Work item>
Reproduce all of the material, keeping each line intact.

Input>

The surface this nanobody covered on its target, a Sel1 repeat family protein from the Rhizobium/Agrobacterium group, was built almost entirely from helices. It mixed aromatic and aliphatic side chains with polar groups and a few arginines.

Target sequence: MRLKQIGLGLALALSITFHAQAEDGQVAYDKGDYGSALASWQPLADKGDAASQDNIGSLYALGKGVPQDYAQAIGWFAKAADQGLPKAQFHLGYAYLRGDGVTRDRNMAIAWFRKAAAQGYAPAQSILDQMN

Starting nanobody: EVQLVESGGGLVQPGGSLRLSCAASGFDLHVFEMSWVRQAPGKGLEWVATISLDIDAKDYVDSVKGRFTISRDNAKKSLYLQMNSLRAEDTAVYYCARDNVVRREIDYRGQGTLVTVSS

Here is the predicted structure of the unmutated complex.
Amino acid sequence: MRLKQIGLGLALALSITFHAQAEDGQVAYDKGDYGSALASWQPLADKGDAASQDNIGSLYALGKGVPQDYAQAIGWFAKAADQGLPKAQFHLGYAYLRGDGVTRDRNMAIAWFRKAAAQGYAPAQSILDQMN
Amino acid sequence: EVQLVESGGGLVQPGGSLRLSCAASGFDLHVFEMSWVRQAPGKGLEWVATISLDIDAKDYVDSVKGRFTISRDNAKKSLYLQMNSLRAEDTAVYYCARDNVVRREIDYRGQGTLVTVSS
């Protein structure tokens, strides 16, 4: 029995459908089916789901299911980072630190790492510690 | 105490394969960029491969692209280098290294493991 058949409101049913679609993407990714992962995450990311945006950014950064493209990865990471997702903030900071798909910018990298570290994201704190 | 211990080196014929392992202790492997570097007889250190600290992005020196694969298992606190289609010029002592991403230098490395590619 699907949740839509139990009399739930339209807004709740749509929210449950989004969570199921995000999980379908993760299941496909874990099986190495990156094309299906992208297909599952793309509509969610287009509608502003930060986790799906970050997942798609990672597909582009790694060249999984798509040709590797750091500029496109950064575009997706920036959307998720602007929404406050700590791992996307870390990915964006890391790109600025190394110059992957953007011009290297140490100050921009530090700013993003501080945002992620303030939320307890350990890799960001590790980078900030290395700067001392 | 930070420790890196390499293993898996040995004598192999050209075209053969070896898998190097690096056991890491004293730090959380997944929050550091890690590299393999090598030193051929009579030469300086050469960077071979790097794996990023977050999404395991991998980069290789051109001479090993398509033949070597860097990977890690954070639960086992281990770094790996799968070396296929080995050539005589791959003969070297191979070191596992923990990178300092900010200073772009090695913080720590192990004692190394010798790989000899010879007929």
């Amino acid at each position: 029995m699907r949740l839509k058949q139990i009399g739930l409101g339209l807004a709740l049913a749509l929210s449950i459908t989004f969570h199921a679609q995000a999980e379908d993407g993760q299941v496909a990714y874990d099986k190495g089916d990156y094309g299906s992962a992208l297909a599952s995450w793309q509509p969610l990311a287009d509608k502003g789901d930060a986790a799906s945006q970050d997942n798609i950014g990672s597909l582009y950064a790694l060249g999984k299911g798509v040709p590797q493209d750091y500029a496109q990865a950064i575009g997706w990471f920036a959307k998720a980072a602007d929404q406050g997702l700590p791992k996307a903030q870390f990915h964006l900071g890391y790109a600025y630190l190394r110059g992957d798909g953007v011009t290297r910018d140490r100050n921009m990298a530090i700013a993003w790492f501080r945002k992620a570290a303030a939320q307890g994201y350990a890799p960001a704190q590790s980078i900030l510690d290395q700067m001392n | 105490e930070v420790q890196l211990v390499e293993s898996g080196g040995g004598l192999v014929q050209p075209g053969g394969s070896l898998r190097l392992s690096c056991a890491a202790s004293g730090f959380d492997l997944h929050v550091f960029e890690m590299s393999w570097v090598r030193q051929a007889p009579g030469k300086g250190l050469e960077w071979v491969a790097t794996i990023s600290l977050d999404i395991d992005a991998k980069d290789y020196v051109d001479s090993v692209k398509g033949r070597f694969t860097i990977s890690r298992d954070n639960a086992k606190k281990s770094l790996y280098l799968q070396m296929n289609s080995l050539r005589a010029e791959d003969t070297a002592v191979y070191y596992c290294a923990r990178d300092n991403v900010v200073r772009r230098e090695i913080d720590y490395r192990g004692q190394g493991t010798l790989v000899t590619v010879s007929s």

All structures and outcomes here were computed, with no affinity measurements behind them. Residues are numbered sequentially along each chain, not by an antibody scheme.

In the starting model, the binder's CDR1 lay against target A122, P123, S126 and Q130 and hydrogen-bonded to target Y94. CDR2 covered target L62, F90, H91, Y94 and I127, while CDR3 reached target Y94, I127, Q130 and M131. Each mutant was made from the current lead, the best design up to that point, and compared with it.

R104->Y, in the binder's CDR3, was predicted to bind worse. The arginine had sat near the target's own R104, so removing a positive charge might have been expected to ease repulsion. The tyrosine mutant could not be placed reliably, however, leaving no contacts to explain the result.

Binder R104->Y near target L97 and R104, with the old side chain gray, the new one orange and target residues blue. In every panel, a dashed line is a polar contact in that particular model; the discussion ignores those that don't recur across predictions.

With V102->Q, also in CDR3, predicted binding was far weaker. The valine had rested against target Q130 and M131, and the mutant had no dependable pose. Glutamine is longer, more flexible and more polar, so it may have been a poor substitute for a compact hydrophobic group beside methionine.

Your response>
The surface this nanobody covered on its target, a Sel1 repeat family protein from the Rhizobium/Agrobacterium group, was built almost entirely from helices. It mixed aromatic and aliphatic side chains with polar groups and a few arginines.

Target sequence: MRLKQIGLGLALALSITFHAQAEDGQVAYDKGDYGSALASWQPLADKGDAASQDNIGSLYALGKGVPQDYAQAIGWFAKAADQGLPKAQFHLGYAYLRGDGVTRDRNMAIAWFRKAAAQGYAPAQSILDQMN

Starting nanobody: EVQLVESGGGLVQPGGSLRLSCAASGFDLHVFEMSWVRQAPGKGLEWVATISLDIDAKDYVDSVKGRFTISRDNAKKSLYLQMNSLRAEDTAVYYCARDNVVRREIDYRGQGTLVTVSS

Here is the predicted structure of the unmutated complex.
Amino acid sequence: MRLKQIGLGLALALSITFHAQAEDGQVAYDKGDYGSALASWQPLADKGDAASQDNIGSLYALGKGVPQDYAQAIGWFAKAADQGLPKAQFHLGYAYLRGDGVTRDRNMAIAWFRKAAAQGYAPAQSILDQMN
Amino acid sequence: EVQLVESGGGLVQPGGSLRLSCAASGFDLHVFEMSWVRQAPGKGLEWVATISLDIDAKDYVDSVKGRFTISRDNAKKSLYLQMNSLRAEDTAVYYCARDNVVRREIDYRGQGTLVTVSS
């Protein structure tokens, strides 16, 4: 029995459908089916789901299911980072630190790492510690 | 105490394969960029491969692209280098290294493991 058949409101049913679609993407990714992962995450990311945006950014950064493209990865990471997702903030900071798909910018990298570290994201704190 | 211990080196014929392992202790492997570097007889250190600290992005020196694969298992606190289609010029002592991403230098490395590619 699907949740839509139990009399739930339209807004709740749509929210449950989004969570199921995000999980379908993760299941496909874990099986190495990156094309299906992208297909599952793309509509969610287009509608502003930060986790799906970050997942798609990672597909582009790694060249999984798509040709590797750091500029496109950064575009997706920036959307998720602007929404406050700590791992996307870390990915964006890391790109600025190394110059992957953007011009290297140490100050921009530090700013993003501080945002992620303030939320307890350990890799960001590790980078900030290395700067001392 | 930070420790890196390499293993898996040995004598192999050209075209053969070896898998190097690096056991890491004293730090959380997944929050550091890690590299393999090598030193051929009579030469300086050469960077071979790097794996990023977050999404395991991998980069290789051109001479090993398509033949070597860097990977890690954070639960086992281990770094790996799968070396296929080995050539005589791959003969070297191979070191596992923990990178300092900010200073772009090695913080720590192990004692190394010798790989000899010879007929």
């Amino acid at each position: 029995m699907r949740l839509k058949q139990i009399g739930l409101g339209l807004a709740l049913a749509l929210s449950i459908t989004f969570h199921a679609q995000a999980e379908d993407g993760q299941v496909a990714y874990d099986k190495g089916d990156y094309g299906s992962a992208l297909a599952s995450w793309q509509p969610l990311a287009d509608k502003g789901d930060a986790a799906s945006q970050d997942n798609i950014g990672s597909l582009y950064a790694l060249g999984k299911g798509v040709p590797q493209d750091y500029a496109q990865a950064i575009g997706w990471f920036a959307k998720a980072a602007d929404q406050g997702l700590p791992k996307a903030q870390f990915h964006l900071g890391y790109a600025y630190l190394r110059g992957d798909g953007v011009t290297r910018d140490r100050n921009m990298a530090i700013a993003w790492f501080r945002k992620a570290a303030a939320q307890g994201y350990a890799p960001a704190q590790s980078i900030l510690d290395q700067m001392n | 105490e930070v420790q890196l211990v390499e293993s898996g080196g040995g004598l192999v014929q050209p075209g053969g394969s070896l898998r190097l392992s690096c056991a890491a202790s004293g730090f959380d492997l997944h929050v550091f960029e890690m590299s393999w570097v090598r030193q051929a007889p009579g030469k300086g250190l050469e960077w071979v491969a790097t794996i990023s600290l977050d999404i395991d992005a991998k980069d290789y020196v051109d001479s090993v692209k398509g033949r070597f694969t860097i990977s890690r298992d954070n639960a086992k606190k281990s770094l790996y280098l799968q070396m296929n289609s080995l050539r005589a010029e791959d003969t070297a002592v191979y070191y596992c290294a923990r990178d300092n991403v900010v200073r772009r230098e090695i913080d720590y490395r192990g004692q190394g493991t010798l790989v000899t590619v010879s007929s």

All structures and outcomes here were computed, with no affinity measurements behind them. Residues are numbered sequentially along each chain, not by an antibody scheme.

In the starting model, the binder's CDR1 lay against target A122, P123, S126 and Q130 and hydrogen-bonded to target Y94. CDR2 covered target L62, F90, H91, Y94 and I127, while CDR3 reached target Y94, I127, Q130 and M131. Each mutant was made from the current lead, the best design up to that point, and compared with it.

R104->Y, in the binder's CDR3, was predicted to bind worse. The arginine had sat near the target's own R104, so removing a positive charge might have been expected to ease repulsion. The tyrosine mutant could not be placed reliably, however, leaving no contacts to explain the result.

Binder R104->Y near target L97 and R104, with the old side chain gray, the new one orange and target residues blue. In every panel, a dashed line is a polar contact in that particular model; the discussion ignores those that don't recur across predictions.

With V102->Q, also in CDR3, predicted binding was far weaker. The valine had rested against target Q130 and M131, and the mutant had no dependable pose. Glutamine is longer, more flexible and more polar, so it may have been a poor substitute for a compact hydrophobic group beside methionine.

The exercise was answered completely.